NYT published a profile on Dasheeda Dawson, New York’s freshly anointed director of Cannabis NYC. This small team, situated within the city’s government, is charged with coordinating city services to build sustainable cannabis businesses, including helping entrepreneurs apply for licenses, access financing opportunities, and navigate municipal regulations. The health equity-minded Dawson previously ran a similar office in Portland, Oregon.
Fair State Co-op—a cooperatively-owned and unionized brewery based in Minnesota—launched a “THC and CBD seltzer” called Chill State. Interestingly, it’s a hemp product made with hemp extract with a legally-limited 5mg THC and 25mg CBD per can, and it’s only flavored with terpenes from Grapefruit Kush and King Louis cultivars.
In Asheville, North Carolina, this Wednesday, October 19th, Legalize Appalachia will host a cannabis community meet-up and film screening of the award-winning short film “Somewhere Higher,” a powerful series of vignettes capturing the unique identities of people who enjoy cannabis. IRL attendees can join the community discussion and enjoy CBD mocktails and good company at Different Wrld. If you’re not in town, you can experience some of the night via their IG Live.
Ceramic accessory brand Summerland dropped all-black versions of their pipes and bongs, and the black apple Fruit Fantasy pipe is giving wicked witch vibes in a delightful way.
Speaking of apples: Sackville & Co. celebrated legal cannabis’ arrival in New York with a fun collection combining the visuals and concepts of the Big Apple and smoking out of an apple. The drop includes an apple grinder, a ceramic cup designed to look like NYC’s iconic blue coffee cup, and a tote emblazoned with a how-to on carving an apple pipe.

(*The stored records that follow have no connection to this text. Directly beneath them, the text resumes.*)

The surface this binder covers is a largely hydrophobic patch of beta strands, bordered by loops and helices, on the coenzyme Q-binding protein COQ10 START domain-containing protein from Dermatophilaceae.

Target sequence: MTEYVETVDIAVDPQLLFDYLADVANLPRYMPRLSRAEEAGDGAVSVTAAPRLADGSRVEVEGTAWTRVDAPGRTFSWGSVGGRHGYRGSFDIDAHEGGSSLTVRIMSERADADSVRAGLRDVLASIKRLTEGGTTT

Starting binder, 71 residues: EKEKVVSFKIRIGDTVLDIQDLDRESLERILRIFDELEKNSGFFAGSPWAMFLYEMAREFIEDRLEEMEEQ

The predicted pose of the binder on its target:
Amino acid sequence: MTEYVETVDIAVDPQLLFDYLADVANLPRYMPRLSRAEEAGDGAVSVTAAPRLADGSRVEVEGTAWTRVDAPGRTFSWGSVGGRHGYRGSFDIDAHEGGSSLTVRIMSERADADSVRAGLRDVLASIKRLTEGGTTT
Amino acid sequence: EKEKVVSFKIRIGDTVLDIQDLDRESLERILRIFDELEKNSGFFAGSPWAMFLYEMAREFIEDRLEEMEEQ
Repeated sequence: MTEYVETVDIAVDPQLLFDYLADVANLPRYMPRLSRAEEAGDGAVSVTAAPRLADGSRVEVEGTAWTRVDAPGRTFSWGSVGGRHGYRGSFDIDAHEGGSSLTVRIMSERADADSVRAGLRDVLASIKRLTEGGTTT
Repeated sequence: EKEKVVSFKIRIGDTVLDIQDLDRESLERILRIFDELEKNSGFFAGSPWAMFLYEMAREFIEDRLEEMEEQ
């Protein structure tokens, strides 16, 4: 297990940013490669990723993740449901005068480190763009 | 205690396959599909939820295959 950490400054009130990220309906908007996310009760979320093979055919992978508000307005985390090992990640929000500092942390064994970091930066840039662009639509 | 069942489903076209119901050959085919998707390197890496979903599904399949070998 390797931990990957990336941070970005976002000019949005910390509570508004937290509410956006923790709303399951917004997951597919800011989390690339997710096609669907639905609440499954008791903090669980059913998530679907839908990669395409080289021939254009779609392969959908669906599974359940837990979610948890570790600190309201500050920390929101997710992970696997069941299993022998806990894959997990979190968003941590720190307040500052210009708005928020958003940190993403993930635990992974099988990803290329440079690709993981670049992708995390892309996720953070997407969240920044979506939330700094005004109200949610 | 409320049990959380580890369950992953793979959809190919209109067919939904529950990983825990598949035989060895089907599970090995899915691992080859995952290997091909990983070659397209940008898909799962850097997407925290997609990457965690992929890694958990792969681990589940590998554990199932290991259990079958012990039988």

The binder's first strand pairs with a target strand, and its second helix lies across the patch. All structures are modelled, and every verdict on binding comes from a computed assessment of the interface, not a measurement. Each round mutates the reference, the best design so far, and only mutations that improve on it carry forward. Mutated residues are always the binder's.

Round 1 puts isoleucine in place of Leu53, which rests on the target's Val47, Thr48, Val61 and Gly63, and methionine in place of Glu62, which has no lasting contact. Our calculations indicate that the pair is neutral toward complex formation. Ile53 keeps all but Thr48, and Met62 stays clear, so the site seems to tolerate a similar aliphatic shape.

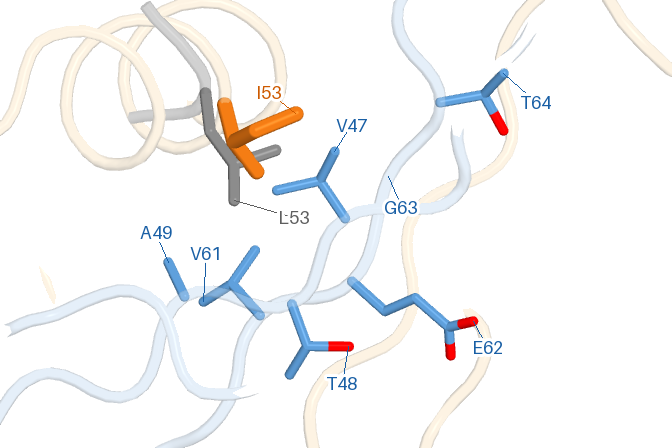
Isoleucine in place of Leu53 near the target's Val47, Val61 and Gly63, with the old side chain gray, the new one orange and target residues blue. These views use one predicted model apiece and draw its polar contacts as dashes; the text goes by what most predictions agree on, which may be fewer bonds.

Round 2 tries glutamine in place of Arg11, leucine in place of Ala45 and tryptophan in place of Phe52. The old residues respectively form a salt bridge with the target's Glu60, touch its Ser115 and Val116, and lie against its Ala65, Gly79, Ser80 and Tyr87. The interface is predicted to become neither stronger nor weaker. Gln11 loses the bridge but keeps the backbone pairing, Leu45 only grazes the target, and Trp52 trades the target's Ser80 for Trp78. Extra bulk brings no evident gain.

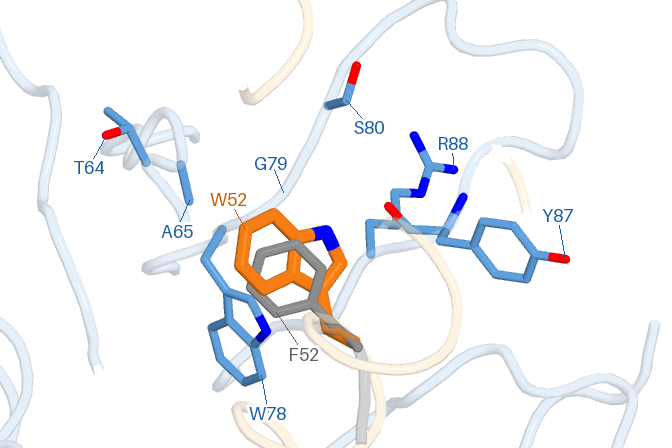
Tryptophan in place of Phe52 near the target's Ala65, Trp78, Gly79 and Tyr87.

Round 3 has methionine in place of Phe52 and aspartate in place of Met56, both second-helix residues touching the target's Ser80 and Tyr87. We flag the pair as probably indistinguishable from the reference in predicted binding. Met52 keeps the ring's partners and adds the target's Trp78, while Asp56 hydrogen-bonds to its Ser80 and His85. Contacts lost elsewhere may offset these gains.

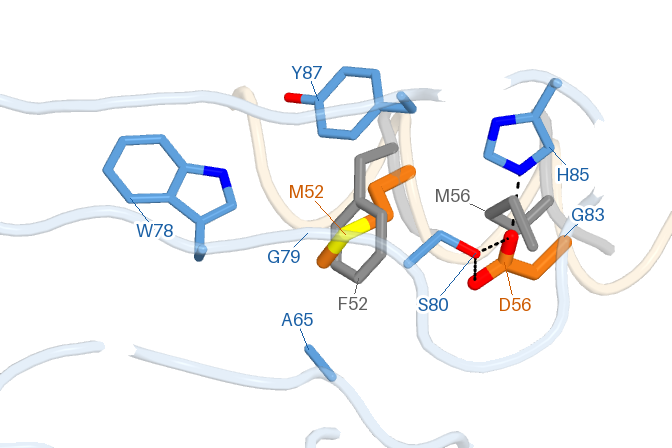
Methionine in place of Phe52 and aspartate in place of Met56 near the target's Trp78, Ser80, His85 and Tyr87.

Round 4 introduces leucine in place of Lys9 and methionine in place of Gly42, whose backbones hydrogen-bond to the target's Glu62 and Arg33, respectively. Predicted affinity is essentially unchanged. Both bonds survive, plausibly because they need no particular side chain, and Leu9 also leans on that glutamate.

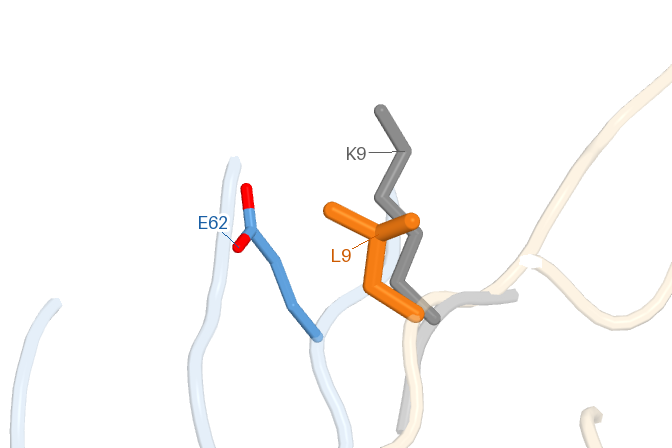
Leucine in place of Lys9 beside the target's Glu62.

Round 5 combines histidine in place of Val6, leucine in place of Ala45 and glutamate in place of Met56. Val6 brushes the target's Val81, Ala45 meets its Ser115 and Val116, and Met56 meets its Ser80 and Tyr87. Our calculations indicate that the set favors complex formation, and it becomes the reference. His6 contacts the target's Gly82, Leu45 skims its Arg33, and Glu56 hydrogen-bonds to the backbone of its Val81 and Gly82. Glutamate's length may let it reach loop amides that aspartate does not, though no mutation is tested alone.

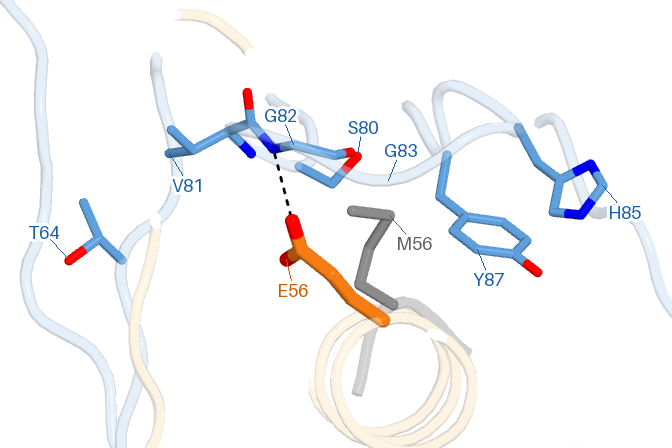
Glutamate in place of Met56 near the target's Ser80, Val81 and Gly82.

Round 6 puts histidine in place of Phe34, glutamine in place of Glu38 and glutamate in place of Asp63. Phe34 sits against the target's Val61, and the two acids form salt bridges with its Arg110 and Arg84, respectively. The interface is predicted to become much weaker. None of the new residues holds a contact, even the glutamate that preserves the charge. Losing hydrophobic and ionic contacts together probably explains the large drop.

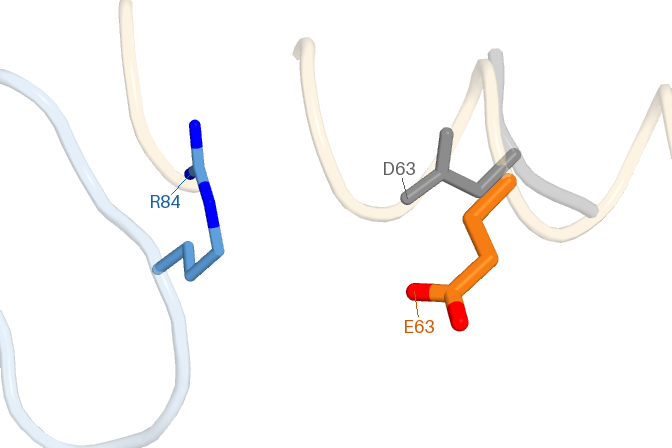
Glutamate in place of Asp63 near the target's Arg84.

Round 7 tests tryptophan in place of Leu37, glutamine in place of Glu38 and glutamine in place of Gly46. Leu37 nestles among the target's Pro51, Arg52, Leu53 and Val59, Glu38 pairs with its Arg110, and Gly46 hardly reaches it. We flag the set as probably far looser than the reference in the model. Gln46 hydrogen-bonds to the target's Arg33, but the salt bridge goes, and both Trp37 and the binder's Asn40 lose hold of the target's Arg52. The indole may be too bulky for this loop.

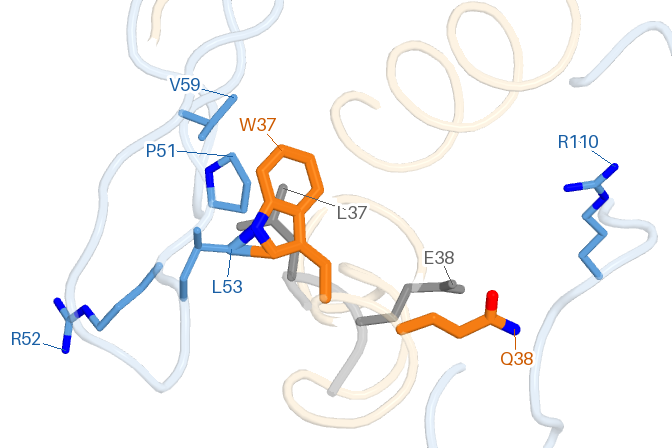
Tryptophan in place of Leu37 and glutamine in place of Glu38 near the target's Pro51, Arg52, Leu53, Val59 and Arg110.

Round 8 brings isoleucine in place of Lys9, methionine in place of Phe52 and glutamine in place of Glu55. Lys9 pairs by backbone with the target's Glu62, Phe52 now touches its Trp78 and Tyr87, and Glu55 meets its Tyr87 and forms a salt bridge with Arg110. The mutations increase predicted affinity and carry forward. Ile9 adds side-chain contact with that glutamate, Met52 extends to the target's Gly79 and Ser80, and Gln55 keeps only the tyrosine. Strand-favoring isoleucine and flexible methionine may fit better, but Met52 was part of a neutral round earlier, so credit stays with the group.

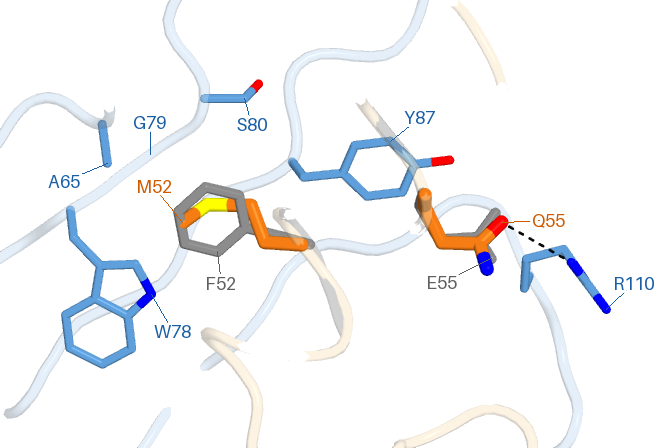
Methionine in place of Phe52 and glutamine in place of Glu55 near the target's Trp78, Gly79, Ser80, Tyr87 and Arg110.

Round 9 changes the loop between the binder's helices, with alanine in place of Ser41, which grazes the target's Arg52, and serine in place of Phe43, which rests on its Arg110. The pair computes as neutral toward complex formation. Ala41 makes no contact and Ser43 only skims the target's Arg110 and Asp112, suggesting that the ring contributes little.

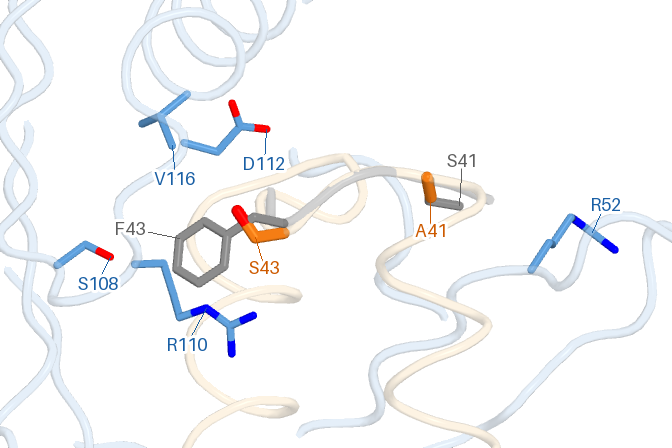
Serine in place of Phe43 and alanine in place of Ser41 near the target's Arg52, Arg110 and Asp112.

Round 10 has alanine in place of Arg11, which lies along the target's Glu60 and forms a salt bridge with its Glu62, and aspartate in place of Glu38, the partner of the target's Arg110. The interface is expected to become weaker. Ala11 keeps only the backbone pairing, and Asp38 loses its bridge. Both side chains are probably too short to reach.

I was not wowed when I sampled Bella Thorne’s white-labeled flower eighth last year, but I am very into the smoking section of her jewelry line, which includes this adorably ornate Juliet Is The Sun Fumette Ring joint holder. With its carved band and bejeweled crown joint-holder, I can totally imagine it completing Claire Danes’ angel costume in Romeo + Juliet.